* _WORK ORDER_
Copy out every line of the data where the word "reduced" is found.

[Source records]
===============

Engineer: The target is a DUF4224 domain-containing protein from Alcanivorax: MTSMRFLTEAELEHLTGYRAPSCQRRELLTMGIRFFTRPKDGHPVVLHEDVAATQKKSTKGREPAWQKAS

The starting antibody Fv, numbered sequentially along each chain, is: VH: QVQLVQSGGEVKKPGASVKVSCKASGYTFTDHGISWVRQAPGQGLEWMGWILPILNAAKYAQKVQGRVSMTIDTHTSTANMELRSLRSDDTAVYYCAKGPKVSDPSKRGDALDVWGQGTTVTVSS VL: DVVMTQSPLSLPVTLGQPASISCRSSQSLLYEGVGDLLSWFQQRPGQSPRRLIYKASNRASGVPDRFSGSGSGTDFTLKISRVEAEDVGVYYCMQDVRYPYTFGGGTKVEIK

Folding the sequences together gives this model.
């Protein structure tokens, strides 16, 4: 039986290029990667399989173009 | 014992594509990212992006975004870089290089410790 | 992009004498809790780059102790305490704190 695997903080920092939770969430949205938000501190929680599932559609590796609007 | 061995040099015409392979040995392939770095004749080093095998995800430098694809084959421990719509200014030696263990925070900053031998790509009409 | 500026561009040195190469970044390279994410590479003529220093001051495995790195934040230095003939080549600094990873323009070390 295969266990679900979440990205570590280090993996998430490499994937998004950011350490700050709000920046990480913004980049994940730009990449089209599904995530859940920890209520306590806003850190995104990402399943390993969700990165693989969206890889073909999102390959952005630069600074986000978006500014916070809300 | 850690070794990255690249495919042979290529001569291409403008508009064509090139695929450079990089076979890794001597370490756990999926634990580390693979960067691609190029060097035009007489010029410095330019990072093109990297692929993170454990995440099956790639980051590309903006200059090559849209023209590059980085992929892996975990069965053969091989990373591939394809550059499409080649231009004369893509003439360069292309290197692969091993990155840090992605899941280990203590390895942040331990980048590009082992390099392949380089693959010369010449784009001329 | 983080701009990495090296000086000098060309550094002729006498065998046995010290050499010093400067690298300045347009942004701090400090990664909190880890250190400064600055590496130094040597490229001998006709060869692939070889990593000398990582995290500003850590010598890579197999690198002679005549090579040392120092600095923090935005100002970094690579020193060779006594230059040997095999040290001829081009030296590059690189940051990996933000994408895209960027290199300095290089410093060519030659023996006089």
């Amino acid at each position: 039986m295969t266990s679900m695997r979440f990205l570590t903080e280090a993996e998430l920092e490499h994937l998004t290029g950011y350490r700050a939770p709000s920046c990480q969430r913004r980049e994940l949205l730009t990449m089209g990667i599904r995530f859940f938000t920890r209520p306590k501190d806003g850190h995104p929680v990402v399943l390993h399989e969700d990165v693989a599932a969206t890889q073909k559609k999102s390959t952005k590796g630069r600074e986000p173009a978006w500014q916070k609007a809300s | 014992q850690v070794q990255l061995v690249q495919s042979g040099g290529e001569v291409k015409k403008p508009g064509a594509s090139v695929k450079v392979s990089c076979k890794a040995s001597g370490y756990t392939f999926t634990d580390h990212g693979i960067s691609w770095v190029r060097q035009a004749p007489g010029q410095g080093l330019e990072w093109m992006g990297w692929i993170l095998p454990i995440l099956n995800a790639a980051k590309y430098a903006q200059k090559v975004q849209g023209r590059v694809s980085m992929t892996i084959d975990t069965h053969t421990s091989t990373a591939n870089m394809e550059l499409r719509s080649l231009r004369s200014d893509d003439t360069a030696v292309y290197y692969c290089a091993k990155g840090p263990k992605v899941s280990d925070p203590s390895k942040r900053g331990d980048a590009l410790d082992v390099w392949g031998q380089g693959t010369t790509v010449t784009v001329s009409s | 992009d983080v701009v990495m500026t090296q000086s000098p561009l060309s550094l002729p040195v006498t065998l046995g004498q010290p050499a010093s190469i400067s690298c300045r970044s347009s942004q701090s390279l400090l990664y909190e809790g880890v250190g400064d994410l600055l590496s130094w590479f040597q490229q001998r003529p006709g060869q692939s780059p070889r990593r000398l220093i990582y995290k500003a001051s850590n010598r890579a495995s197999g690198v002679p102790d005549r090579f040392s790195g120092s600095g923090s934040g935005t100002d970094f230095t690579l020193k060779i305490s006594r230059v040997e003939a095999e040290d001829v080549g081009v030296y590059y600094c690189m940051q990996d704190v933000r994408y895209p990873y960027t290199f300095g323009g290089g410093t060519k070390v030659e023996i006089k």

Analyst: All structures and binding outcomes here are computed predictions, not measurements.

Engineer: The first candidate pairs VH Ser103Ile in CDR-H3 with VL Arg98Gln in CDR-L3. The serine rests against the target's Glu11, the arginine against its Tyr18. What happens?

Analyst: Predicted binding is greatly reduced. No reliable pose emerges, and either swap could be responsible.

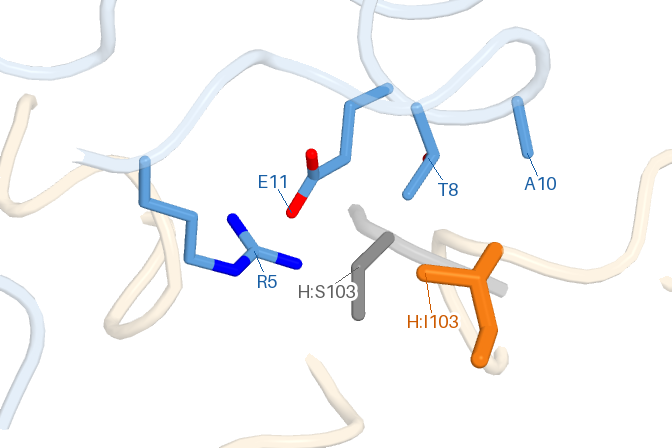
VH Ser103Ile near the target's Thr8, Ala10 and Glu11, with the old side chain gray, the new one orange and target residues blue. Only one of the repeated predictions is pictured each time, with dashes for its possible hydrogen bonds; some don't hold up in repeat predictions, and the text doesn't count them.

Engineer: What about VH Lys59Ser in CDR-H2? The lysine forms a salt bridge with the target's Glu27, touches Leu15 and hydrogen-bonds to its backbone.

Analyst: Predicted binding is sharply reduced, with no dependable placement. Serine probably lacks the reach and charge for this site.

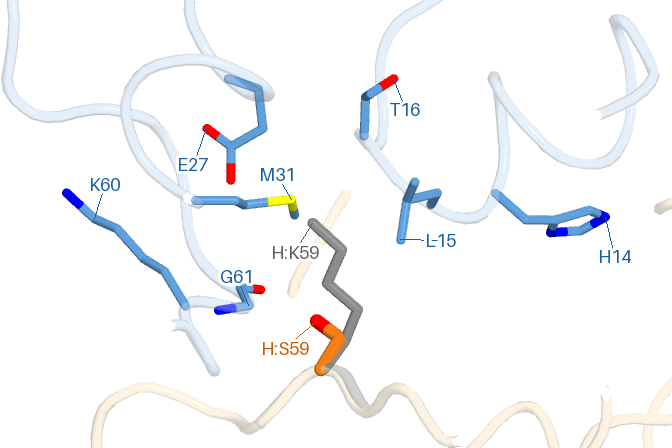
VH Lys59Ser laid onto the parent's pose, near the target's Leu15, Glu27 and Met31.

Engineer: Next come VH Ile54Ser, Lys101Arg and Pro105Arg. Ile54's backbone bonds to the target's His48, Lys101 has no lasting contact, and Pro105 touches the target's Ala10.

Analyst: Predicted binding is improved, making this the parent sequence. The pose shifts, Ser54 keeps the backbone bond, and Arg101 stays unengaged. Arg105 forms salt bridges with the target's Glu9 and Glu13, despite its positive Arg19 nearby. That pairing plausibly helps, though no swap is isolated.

===============

* _OUTPUT BELOW_
Analyst: Predicted binding is greatly reduced. No reliable pose emerges, and either swap could be responsible.
Analyst: Predicted binding is sharply reduced, with no dependable placement. Serine probably lacks the reach and charge for this site.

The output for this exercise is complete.